Mülheim an der Ruhr · Er hat den Jazz in Komik übersetzt und sich mit „Katzeklo“ in viele Herzen gealbert. Deutschlands Musikclown wird am Sonntag 60 Jahre alt. Im nächsten Jahr geht Helge Schneider wieder auf Tour.

Besonders viele Lacher kriegt Helge Schneider , wenn er über seinen eigenen Unsinn kichert. Das Publikum liebt ihn dann besonders, wenn er seine oft improvisierten Geschichten vom Absurden ins wahnsinnig Alberne kippen lässt und die eigene Komik komisch findet. Da hilft nur, über sich selbst zu lachen. Oder Musik.

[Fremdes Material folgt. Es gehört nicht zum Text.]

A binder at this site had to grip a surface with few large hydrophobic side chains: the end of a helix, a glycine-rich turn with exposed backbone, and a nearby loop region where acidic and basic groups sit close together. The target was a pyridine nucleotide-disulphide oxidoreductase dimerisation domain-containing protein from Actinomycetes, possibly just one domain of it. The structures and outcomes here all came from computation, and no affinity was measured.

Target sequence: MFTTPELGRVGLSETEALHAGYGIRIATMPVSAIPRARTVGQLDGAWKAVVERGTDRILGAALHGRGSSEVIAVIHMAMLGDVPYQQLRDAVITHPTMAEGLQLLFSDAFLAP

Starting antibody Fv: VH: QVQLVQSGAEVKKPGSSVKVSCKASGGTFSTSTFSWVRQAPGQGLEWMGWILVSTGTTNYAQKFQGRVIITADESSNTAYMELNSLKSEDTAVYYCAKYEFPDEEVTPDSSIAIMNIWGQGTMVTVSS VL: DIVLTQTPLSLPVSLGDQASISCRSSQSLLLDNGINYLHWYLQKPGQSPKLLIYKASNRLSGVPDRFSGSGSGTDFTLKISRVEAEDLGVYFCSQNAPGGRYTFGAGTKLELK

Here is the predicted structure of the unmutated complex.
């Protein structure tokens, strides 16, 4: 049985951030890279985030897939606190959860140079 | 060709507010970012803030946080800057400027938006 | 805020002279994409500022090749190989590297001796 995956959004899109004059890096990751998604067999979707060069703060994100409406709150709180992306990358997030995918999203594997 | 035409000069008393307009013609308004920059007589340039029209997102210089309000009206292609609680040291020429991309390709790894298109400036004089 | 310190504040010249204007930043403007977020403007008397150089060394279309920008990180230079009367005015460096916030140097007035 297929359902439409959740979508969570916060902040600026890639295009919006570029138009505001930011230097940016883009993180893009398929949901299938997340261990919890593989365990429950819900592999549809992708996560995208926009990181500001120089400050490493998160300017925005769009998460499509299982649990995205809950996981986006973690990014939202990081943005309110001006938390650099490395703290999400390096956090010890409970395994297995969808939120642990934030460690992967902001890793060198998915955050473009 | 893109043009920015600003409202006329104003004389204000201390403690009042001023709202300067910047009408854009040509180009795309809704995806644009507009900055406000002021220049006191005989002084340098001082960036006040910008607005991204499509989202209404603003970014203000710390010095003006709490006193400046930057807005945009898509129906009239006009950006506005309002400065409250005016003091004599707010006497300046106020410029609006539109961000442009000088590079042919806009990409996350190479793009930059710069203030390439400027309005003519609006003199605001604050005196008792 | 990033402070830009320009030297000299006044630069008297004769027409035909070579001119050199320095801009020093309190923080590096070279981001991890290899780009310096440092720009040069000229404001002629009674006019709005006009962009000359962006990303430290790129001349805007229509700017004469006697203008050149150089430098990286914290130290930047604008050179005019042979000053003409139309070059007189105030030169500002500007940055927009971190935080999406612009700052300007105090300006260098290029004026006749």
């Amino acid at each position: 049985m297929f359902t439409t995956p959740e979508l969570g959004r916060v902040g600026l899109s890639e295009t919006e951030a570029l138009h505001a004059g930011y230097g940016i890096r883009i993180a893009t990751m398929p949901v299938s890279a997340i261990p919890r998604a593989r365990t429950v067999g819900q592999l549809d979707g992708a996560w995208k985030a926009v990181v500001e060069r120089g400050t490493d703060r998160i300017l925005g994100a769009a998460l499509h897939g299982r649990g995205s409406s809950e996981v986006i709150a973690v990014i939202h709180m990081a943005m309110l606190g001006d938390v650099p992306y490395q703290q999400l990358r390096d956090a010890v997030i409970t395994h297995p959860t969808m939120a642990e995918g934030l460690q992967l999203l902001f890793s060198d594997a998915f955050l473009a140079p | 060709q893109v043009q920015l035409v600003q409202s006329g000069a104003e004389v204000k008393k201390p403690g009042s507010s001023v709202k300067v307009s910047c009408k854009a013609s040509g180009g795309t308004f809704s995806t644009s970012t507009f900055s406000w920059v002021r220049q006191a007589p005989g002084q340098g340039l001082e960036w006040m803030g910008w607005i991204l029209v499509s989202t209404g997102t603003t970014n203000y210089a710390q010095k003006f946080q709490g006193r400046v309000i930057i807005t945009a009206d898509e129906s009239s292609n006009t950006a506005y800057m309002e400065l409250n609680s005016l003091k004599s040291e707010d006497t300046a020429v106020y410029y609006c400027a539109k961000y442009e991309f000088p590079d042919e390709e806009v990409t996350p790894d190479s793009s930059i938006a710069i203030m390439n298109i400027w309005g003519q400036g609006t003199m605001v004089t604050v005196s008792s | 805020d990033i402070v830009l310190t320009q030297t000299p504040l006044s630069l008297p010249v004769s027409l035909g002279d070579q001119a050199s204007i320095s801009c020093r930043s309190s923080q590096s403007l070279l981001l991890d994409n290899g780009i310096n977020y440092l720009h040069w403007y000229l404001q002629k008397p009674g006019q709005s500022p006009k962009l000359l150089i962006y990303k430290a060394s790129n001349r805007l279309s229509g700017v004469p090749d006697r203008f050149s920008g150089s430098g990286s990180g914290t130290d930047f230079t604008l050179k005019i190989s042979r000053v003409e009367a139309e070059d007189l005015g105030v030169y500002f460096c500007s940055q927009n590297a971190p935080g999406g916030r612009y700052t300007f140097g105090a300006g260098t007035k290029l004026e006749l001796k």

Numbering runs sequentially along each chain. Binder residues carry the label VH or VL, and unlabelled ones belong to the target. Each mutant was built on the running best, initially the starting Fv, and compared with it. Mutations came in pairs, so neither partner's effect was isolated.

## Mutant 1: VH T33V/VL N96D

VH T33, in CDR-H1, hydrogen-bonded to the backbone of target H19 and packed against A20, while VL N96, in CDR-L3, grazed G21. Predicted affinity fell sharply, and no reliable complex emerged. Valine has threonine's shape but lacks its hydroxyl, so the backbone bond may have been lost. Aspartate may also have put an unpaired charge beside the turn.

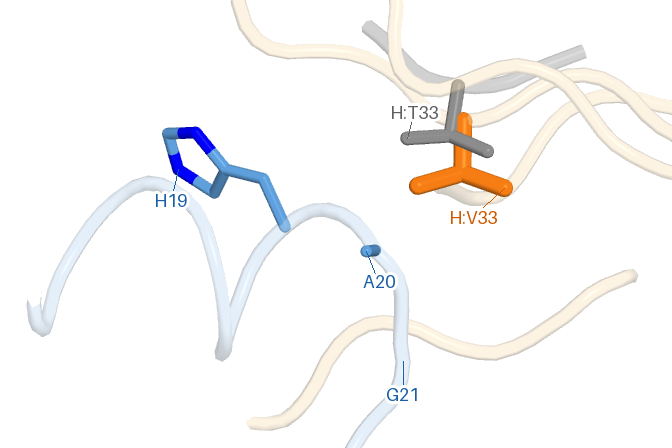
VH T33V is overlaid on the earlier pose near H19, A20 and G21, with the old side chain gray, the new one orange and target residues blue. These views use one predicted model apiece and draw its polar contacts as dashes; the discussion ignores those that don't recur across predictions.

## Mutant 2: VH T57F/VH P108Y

Beides liebt er. Beides hat er seit vielen Jahrzehnten im Geschäft zu einer unnachahmlich verrückten Kunstform kombiniert. Am 30. August wird Helge Schneider 60 Jahre alt - und ist schon Ex-Rentner: Nachdem er sich vor nicht ganz einem Jahr mit einem vorerst letzten Konzert in den Ruhestand verabschiedete, hat er gerade seine neue Tour angekündigt.

Sie haben ihm wohl einfach gefehlt, sein Publikum, die Bühne und sein Beruf, den er selbst ganz nüchtern beschreibt: "Musiker und Komiker. Musikclown vielleicht." Daneben hat er Bücher geschrieben, trashige Parodie-Filme gedreht, in denen er in die Rolle skurriler Typen wie "00-Schneider" oder "Dr. Hasenbein" schlüpfte. Quatschmacher zu sein, empfinde er als Kompliment, sagte er einmal.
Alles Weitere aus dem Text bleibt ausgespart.